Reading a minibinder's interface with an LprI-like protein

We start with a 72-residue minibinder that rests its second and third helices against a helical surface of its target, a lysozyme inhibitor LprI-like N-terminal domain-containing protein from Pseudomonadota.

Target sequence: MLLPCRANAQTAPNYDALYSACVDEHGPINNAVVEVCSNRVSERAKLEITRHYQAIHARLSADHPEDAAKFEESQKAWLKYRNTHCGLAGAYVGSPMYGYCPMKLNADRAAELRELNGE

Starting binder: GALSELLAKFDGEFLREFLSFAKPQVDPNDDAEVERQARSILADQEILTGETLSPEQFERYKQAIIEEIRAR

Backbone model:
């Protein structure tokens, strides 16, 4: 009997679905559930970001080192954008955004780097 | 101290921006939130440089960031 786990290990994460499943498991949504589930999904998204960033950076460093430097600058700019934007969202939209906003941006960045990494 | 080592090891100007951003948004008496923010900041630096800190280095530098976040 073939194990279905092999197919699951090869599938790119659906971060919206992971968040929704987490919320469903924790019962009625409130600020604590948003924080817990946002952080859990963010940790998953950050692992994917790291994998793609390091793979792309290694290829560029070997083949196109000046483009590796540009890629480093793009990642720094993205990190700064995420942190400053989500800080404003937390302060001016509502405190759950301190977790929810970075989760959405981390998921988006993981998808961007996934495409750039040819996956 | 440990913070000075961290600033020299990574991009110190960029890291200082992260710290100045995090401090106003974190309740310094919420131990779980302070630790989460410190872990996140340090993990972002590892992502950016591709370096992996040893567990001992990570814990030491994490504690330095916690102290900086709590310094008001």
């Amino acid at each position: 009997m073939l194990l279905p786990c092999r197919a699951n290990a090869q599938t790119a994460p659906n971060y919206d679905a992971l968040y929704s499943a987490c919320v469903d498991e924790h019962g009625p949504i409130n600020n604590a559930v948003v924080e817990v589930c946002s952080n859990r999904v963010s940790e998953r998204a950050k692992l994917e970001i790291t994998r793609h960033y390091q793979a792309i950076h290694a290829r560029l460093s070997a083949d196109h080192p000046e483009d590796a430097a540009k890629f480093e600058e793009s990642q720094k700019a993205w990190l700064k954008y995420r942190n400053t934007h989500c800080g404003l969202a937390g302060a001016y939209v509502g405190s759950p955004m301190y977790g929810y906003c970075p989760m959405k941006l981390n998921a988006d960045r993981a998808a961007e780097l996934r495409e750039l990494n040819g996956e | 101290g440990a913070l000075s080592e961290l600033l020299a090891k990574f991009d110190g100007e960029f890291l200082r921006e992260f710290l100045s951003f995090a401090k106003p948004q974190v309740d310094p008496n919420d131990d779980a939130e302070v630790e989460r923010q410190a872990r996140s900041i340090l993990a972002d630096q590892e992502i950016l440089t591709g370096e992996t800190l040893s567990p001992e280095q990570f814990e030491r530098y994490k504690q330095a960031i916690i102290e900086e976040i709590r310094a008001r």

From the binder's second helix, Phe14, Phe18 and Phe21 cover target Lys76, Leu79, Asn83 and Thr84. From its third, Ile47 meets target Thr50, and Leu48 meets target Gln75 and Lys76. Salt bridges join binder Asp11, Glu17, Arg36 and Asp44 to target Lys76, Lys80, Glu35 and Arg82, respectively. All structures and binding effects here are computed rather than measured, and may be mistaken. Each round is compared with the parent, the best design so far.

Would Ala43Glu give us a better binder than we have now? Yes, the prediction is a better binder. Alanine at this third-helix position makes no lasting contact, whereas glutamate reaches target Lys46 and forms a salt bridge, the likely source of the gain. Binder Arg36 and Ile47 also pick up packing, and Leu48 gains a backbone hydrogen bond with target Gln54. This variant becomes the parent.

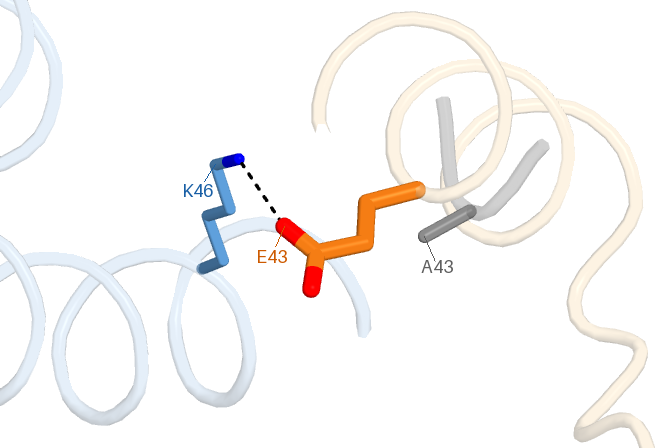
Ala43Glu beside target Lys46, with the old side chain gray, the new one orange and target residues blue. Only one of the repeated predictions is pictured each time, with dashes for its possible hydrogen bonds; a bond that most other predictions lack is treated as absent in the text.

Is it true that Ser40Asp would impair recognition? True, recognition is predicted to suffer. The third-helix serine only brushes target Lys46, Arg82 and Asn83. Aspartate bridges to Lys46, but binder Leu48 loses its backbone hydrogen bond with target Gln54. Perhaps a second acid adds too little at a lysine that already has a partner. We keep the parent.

──────

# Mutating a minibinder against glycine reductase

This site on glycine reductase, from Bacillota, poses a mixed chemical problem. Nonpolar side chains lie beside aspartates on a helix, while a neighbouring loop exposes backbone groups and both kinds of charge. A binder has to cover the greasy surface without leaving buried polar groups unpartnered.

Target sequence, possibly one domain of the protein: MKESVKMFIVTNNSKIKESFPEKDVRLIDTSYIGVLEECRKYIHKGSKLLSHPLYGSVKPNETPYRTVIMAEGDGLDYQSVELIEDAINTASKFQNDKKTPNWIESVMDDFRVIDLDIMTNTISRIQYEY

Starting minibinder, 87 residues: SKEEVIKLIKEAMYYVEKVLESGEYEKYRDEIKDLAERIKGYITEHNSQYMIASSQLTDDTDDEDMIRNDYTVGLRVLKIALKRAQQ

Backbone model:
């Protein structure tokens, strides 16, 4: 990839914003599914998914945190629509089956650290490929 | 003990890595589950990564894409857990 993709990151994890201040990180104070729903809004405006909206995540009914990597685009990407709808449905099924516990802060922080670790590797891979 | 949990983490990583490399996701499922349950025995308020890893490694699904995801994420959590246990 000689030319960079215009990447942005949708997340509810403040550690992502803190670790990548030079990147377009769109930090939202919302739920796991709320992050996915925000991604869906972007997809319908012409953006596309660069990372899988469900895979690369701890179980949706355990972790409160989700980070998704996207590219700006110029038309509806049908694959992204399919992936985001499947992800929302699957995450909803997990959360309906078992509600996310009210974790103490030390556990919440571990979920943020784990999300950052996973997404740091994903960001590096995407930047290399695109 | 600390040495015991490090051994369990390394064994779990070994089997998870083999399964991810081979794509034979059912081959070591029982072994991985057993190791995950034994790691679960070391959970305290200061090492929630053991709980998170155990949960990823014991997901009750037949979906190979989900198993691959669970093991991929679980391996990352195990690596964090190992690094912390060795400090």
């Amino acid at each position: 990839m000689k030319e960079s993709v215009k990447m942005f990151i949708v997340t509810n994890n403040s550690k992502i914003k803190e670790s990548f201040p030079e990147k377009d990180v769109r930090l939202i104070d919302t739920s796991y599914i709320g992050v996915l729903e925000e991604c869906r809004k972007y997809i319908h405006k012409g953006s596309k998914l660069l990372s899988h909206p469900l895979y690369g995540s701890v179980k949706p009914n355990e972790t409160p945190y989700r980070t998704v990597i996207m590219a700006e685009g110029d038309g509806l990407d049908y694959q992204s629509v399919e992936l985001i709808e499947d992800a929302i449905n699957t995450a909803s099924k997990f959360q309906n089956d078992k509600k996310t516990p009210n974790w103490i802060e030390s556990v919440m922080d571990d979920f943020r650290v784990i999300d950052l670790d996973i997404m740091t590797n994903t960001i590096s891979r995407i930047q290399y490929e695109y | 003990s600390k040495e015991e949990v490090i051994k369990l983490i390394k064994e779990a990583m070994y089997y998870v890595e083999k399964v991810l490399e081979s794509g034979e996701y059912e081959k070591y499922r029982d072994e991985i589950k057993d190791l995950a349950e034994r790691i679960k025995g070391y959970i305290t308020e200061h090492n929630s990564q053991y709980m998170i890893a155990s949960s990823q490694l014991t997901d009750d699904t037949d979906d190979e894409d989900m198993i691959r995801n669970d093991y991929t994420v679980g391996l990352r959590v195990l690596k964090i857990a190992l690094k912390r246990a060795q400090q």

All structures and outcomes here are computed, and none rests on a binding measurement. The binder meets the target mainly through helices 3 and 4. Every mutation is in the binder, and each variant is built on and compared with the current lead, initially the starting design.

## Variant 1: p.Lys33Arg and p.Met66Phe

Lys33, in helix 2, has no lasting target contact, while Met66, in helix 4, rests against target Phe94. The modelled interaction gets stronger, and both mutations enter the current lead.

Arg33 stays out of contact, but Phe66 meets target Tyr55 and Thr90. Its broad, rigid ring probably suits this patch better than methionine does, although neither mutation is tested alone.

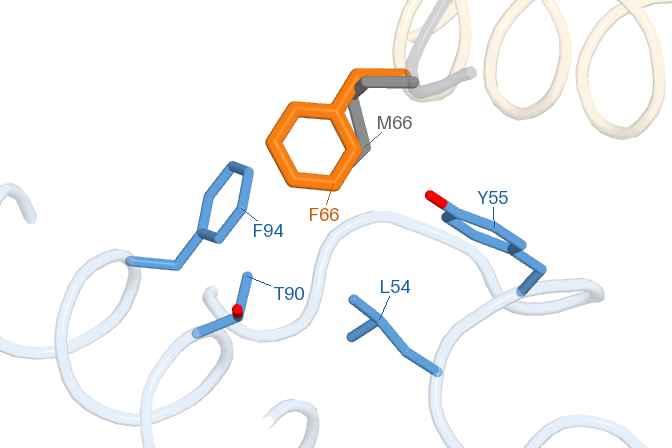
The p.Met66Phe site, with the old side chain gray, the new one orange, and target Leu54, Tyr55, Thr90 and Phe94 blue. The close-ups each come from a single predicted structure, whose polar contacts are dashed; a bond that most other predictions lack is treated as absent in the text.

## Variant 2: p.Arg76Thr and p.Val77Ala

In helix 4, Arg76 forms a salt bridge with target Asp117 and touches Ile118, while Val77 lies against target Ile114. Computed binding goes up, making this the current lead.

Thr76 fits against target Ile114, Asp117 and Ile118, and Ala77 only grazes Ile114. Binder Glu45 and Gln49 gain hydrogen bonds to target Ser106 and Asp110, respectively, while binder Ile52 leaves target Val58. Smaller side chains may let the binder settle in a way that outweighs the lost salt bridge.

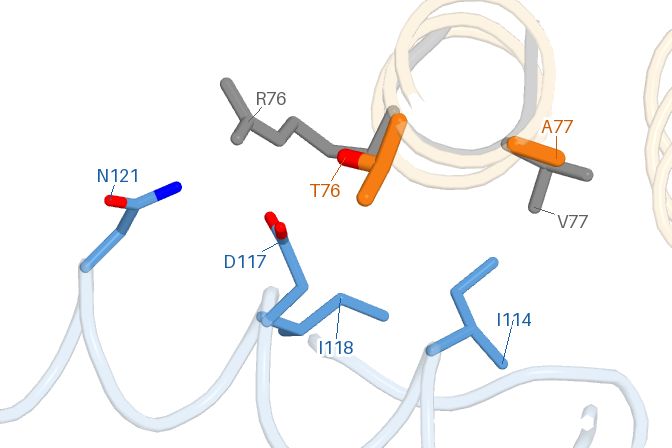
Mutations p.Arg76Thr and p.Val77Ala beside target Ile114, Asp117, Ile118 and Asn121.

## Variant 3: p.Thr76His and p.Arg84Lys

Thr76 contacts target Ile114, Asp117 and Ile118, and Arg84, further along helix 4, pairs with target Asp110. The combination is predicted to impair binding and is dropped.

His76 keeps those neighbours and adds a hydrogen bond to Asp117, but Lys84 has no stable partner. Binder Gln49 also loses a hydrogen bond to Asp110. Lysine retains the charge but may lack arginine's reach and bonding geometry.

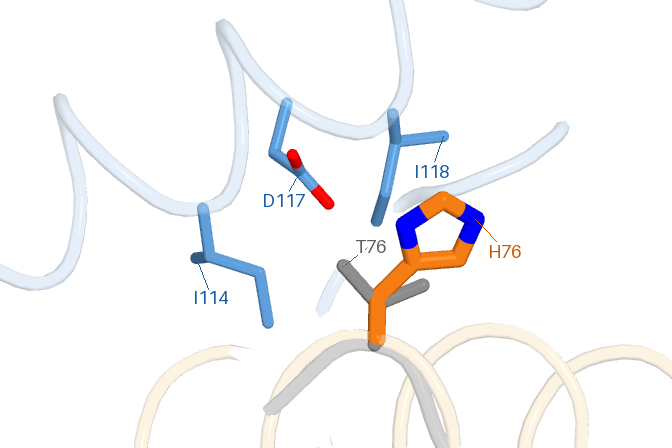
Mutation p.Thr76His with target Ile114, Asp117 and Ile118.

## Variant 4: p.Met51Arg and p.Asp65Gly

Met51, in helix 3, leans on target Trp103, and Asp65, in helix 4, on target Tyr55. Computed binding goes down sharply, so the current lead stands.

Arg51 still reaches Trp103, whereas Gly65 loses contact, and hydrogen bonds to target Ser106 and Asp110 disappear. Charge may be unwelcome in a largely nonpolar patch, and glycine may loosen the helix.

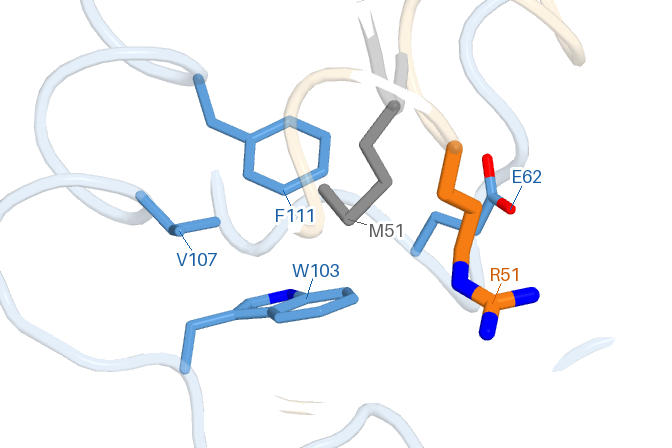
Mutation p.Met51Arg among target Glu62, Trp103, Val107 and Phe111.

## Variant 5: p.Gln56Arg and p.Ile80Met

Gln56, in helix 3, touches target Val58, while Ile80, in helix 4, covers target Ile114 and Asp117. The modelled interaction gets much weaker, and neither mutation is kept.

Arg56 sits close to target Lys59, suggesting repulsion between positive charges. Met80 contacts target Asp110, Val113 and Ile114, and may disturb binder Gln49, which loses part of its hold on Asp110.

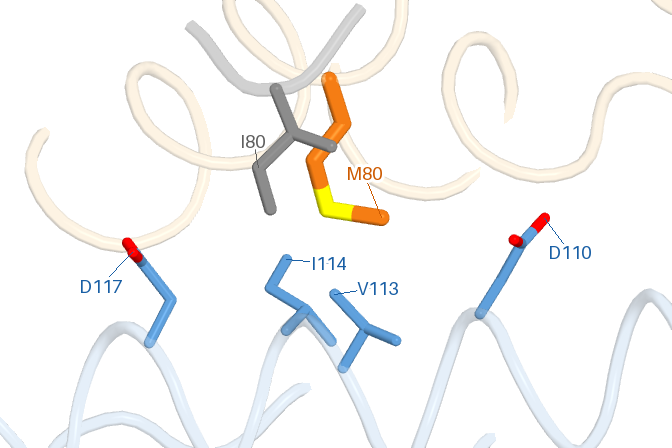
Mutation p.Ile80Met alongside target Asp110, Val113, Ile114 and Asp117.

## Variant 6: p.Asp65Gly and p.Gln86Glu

──────

What the task requires
Once you find the line with "Reading a minibinder's" above, print it and every line after it up to and including the line with "16, 4: 009997679905559930970001080192954008955004780097", exactly as written and nothing else.

Response to this exercise
Reading a minibinder's interface with an LprI-like protein

We start with a 72-residue minibinder that rests its second and third helices against a helical surface of its target, a lysozyme inhibitor LprI-like N-terminal domain-containing protein from Pseudomonadota.

Target sequence: MLLPCRANAQTAPNYDALYSACVDEHGPINNAVVEVCSNRVSERAKLEITRHYQAIHARLSADHPEDAAKFEESQKAWLKYRNTHCGLAGAYVGSPMYGYCPMKLNADRAAELRELNGE

Starting binder: GALSELLAKFDGEFLREFLSFAKPQVDPNDDAEVERQARSILADQEILTGETLSPEQFERYKQAIIEEIRAR

Backbone model:
């Protein structure tokens, strides 16, 4: 009997679905559930970001080192954008955004780097 | 101290921006939130440089960031 786990290990994460499943498991949504589930999904998204960033950076460093430097600058700019934007969202939209906003941006960045990494 | 080592090891100007951003948004008496923010900041630096800190280095530098976040 073939194990279905092999197919699951090869599938790119659906971060919206992971968040929704987490919320469903924790019962009625409130600020604590948003924080817990946002952080859990963010940790998953950050692992994917790291994998793609390091793979792309290694290829560029070997083949196109000046483009590796540009890629480093793009990642720094993205990190700064995420942190400053989500800080404003937390302060001016509502405190759950301190977790929810970075989760959405981390998921988006993981998808961007996934495409750039040819996956 | 440990913070000075961290600033020299990574991009110190960029890291200082992260710290100045995090401090106003974190309740310094919420131990779980302070630790989460410190872990996140340090993990972002590892992502950016591709370096992996040893567990001992990570814990030491994490504690330095916690102290900086709590310094008001």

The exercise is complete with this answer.